## TASK
The span to repeat in the listing below runs from the line containing "K9M near target" to the line containing "Computed backbone of", inclusive. Repeat it exactly, and only it.

## THE DATA
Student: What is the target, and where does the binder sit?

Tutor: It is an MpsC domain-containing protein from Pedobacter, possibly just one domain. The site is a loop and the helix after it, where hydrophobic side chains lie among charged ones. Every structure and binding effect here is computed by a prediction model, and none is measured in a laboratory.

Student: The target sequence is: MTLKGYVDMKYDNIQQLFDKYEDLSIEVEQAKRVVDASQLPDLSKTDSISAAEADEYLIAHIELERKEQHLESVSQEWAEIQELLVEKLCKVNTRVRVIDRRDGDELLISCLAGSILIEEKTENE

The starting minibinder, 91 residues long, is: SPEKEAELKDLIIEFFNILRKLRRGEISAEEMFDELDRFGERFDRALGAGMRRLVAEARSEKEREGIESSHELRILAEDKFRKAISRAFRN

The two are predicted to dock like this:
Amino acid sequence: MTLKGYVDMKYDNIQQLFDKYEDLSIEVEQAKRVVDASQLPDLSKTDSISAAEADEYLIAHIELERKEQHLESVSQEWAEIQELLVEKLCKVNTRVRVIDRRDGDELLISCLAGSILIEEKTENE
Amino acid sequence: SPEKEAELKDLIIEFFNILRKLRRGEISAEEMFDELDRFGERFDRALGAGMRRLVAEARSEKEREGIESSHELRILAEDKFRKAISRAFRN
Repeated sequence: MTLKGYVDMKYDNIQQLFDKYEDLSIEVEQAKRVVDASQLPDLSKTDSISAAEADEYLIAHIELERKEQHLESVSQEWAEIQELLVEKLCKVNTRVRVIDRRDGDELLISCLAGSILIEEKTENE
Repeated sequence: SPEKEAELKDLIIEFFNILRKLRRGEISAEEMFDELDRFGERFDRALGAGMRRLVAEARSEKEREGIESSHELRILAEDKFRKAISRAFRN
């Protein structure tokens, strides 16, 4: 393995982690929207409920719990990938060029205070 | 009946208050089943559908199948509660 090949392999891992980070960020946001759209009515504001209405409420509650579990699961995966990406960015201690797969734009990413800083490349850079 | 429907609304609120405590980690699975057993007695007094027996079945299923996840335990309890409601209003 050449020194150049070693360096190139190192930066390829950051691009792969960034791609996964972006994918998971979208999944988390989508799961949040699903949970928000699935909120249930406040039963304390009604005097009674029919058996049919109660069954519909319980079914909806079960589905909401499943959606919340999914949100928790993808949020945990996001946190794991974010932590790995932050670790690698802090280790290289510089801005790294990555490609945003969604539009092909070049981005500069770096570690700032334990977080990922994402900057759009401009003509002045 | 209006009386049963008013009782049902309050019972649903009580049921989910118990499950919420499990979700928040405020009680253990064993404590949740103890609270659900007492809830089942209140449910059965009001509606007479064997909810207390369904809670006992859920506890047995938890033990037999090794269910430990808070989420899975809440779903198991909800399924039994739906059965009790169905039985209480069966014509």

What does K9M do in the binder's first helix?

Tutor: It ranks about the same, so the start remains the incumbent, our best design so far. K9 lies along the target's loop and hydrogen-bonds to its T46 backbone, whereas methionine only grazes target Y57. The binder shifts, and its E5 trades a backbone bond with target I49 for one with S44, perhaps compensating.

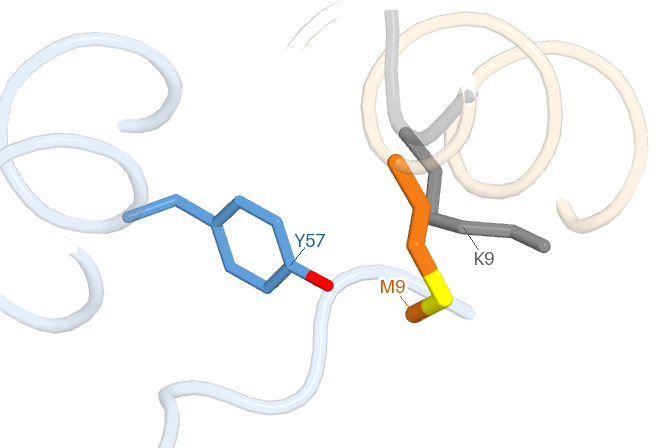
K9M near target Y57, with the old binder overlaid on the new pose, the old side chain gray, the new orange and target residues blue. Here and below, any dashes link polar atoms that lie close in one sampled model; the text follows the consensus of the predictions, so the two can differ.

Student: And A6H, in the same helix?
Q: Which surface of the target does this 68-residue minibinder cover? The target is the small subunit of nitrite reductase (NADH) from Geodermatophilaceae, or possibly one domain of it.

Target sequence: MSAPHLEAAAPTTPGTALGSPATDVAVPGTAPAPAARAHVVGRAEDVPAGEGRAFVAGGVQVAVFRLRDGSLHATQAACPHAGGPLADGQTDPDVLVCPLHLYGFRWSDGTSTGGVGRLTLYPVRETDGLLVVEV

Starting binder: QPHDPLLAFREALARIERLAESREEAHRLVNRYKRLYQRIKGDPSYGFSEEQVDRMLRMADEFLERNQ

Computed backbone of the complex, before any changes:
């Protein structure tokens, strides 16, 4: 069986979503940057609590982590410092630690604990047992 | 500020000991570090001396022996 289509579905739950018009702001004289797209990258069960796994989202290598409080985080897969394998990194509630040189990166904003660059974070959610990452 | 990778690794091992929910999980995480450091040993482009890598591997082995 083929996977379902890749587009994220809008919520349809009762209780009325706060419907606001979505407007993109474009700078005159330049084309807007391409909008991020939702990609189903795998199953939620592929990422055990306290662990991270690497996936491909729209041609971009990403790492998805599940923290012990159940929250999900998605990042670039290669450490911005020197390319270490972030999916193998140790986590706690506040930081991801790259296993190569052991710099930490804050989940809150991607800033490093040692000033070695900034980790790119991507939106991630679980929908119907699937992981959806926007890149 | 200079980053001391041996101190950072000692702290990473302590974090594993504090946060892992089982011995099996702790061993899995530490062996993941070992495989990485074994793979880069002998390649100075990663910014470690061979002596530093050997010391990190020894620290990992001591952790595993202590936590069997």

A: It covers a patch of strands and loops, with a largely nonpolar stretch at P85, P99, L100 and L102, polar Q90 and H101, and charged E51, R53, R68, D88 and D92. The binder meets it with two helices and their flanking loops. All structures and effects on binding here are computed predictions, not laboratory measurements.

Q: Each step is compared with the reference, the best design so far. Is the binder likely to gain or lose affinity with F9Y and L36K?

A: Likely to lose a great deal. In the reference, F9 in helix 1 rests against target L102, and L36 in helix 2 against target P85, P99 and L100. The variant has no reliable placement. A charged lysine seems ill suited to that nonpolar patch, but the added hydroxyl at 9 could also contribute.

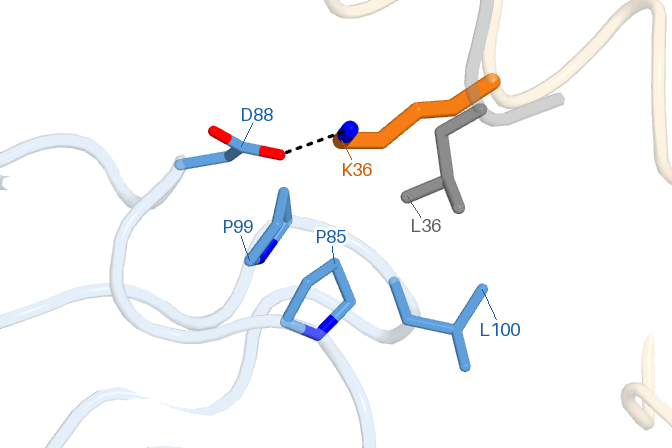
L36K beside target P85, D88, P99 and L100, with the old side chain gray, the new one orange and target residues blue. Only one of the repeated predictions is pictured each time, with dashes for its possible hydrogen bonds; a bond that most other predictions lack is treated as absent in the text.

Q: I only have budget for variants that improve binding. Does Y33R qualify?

## RESPONSE TO THE EXERCISE
K9M near target Y57, with the old binder overlaid on the new pose, the old side chain gray, the new orange and target residues blue. Here and below, any dashes link polar atoms that lie close in one sampled model; the text follows the consensus of the predictions, so the two can differ.

Student: And A6H, in the same helix?
Q: Which surface of the target does this 68-residue minibinder cover? The target is the small subunit of nitrite reductase (NADH) from Geodermatophilaceae, or possibly one domain of it.

Target sequence: MSAPHLEAAAPTTPGTALGSPATDVAVPGTAPAPAARAHVVGRAEDVPAGEGRAFVAGGVQVAVFRLRDGSLHATQAACPHAGGPLADGQTDPDVLVCPLHLYGFRWSDGTSTGGVGRLTLYPVRETDGLLVVEV

Starting binder: QPHDPLLAFREALARIERLAESREEAHRLVNRYKRLYQRIKGDPSYGFSEEQVDRMLRMADEFLERNQ

Computed backbone of the complex, before any changes:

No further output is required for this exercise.